Forecast potential trends

The Global Strategic Trends Programme was established in 2001 to research and forecast potential trends that shape and inform the future strategic context. It is published by the Development, Concepts and Doctrine Centre (DCDC) which is under the UK's Strategic Command based in Shrivenham, Wiltshire.

One of the main findings of "Global Strategic Trends out to 2040" is that the era out to 2040 will be a time of transition, characterised by instability both in the relations between states, and in the relations between groups within states. During this timeframe significant global trends will include; climate change, rapid population growth, resource scarcity, a resurgence in ideology and a shift in global power from West to East. The struggle to establish an effective system of global governance, is likely to be a central theme of the era.

==Recent Reviews of Global Strategic Trends==

The analysis conducted in Global Strategic Trends was recently highlighted in the UK Public Administration Select Committee Report on Who does UK National Strategy?

Comments included:

Professor Peter Hennessy - "You have to have as a good a system for horizon scanning as you possibly can, with all the necessary caveats. For example, we haven’t talked about it yet, but the one that I find the most helpful was an institutionalisation of something that was done in the last defence review, the DCDC people at Shrivenham, the “Shrivenham Scans” as I call them, I find them absolutely fascinating...
...they produced a very good one [scan], the bulk of which was made public in time for this review and, as far as I can see, it's having no salience at all in the way the SDSR is being cut—yet another example of an own goal and being less than the sum of our parts. But I'm not defeatist in the way that you might—I suspect you're teasing me on this because you're not an opt out of the world man either, are you? It's not for me to ask you questions."'

Professor Hew Strachan - "Strategic trends stress those things that are likely to happen to the world, but not much of what they do really focuses on what the United Kingdom is trying to do. It’s extraordinary that DCDC is at Shrivenham, at that distance, (quite apart from the other things that have happened to it), rather than in London and central to the processes that we’re talking about. Professor Hennessy mentioned just now the publication last year of a document called “The Future Character of Conflict”, which was designed to address precisely what its title says, but its arguments are nowhere evident in current thinking in relation to strategy, let alone in relation to the Strategic Defence and Security Review."

Mr Tom Mckane (Director Strategy MOD) - "As to how these documents are produced, within the department we have the benefit of the Development Concepts and Doctrine Centre, who produce long range views of the world.
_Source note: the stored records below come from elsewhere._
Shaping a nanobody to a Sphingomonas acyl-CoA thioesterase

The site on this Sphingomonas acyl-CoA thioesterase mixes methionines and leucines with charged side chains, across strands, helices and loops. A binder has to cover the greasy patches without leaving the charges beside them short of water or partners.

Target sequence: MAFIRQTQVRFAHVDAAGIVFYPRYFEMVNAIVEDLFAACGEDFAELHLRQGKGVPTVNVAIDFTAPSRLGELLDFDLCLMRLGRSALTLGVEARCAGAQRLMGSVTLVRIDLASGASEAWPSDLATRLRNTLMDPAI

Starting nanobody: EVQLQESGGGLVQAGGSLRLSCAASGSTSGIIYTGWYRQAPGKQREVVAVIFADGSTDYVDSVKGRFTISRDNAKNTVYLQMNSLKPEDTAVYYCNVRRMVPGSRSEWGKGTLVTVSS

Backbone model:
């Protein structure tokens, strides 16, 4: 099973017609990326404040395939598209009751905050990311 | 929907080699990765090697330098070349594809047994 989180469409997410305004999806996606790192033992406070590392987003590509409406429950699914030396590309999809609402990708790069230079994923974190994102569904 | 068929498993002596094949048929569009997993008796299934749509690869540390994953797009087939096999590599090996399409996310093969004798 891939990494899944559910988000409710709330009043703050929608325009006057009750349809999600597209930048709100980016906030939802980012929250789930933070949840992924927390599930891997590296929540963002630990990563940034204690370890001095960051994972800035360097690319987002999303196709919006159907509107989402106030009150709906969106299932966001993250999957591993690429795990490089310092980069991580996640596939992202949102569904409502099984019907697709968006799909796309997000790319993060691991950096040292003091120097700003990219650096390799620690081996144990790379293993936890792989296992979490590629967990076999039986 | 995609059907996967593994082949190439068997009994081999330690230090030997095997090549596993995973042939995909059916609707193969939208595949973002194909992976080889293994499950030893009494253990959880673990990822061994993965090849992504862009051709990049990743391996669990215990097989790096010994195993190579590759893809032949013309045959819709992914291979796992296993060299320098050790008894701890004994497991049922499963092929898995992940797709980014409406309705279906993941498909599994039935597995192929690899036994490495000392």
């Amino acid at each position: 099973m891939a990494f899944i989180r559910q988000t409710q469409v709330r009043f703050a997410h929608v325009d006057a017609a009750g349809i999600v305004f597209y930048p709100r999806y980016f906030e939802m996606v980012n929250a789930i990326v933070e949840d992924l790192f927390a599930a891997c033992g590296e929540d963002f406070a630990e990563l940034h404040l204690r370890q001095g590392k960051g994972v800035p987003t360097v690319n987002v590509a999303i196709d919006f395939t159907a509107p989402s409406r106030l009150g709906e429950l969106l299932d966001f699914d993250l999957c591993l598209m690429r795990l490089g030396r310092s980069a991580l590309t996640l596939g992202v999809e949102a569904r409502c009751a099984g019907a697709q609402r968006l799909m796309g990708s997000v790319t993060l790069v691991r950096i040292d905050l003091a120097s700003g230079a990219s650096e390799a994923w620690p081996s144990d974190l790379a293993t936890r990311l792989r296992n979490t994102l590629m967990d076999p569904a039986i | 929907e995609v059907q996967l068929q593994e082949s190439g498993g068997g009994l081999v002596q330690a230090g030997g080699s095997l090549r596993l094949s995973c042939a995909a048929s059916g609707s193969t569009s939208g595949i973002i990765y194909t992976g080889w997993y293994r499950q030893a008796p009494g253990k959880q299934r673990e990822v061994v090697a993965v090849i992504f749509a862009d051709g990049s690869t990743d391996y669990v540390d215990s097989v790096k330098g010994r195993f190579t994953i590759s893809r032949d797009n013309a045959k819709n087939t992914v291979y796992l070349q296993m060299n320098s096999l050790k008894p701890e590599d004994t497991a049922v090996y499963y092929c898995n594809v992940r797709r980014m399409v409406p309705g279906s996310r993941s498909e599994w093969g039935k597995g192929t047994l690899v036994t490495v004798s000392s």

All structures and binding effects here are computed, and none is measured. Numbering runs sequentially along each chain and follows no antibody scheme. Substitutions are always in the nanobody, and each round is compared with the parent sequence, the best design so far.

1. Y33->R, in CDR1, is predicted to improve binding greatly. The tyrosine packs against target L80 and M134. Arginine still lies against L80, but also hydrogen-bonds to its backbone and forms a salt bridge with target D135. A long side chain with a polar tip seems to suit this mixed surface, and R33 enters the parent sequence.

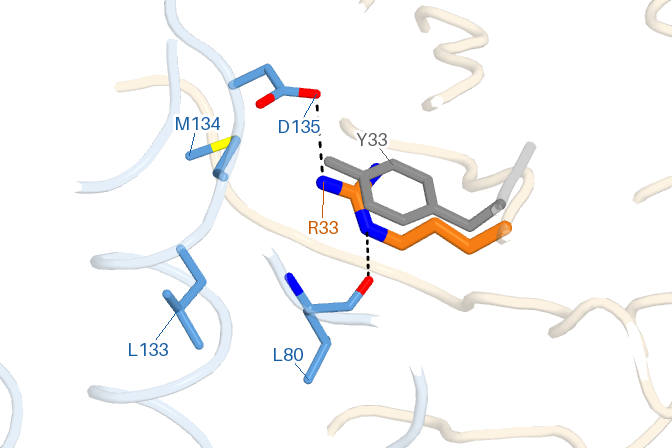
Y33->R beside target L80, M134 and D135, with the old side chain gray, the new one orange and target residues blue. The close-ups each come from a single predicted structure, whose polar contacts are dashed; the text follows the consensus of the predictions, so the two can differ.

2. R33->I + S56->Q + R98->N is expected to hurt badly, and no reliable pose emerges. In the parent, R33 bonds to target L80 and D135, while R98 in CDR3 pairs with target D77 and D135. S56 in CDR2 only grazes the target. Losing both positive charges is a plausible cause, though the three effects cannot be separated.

Their document “Global Strategic Trends” I think you are familiar with. That type of document feeds into the work of the staff at the centre of the department who are responsible for assisting ministers and the Defence Board to think about defence strategy."

Recommendation in Written evidence submitted by Professor Julien Lindley-French - "Cross-government structures under the NSC/Cabinet Office should ideally include a Strategy Group made up of both officials and non-government experts to build on the Strategic Trends work of DCDC with a specific remit to establish likely forecasts and context for Intelligence and Planning."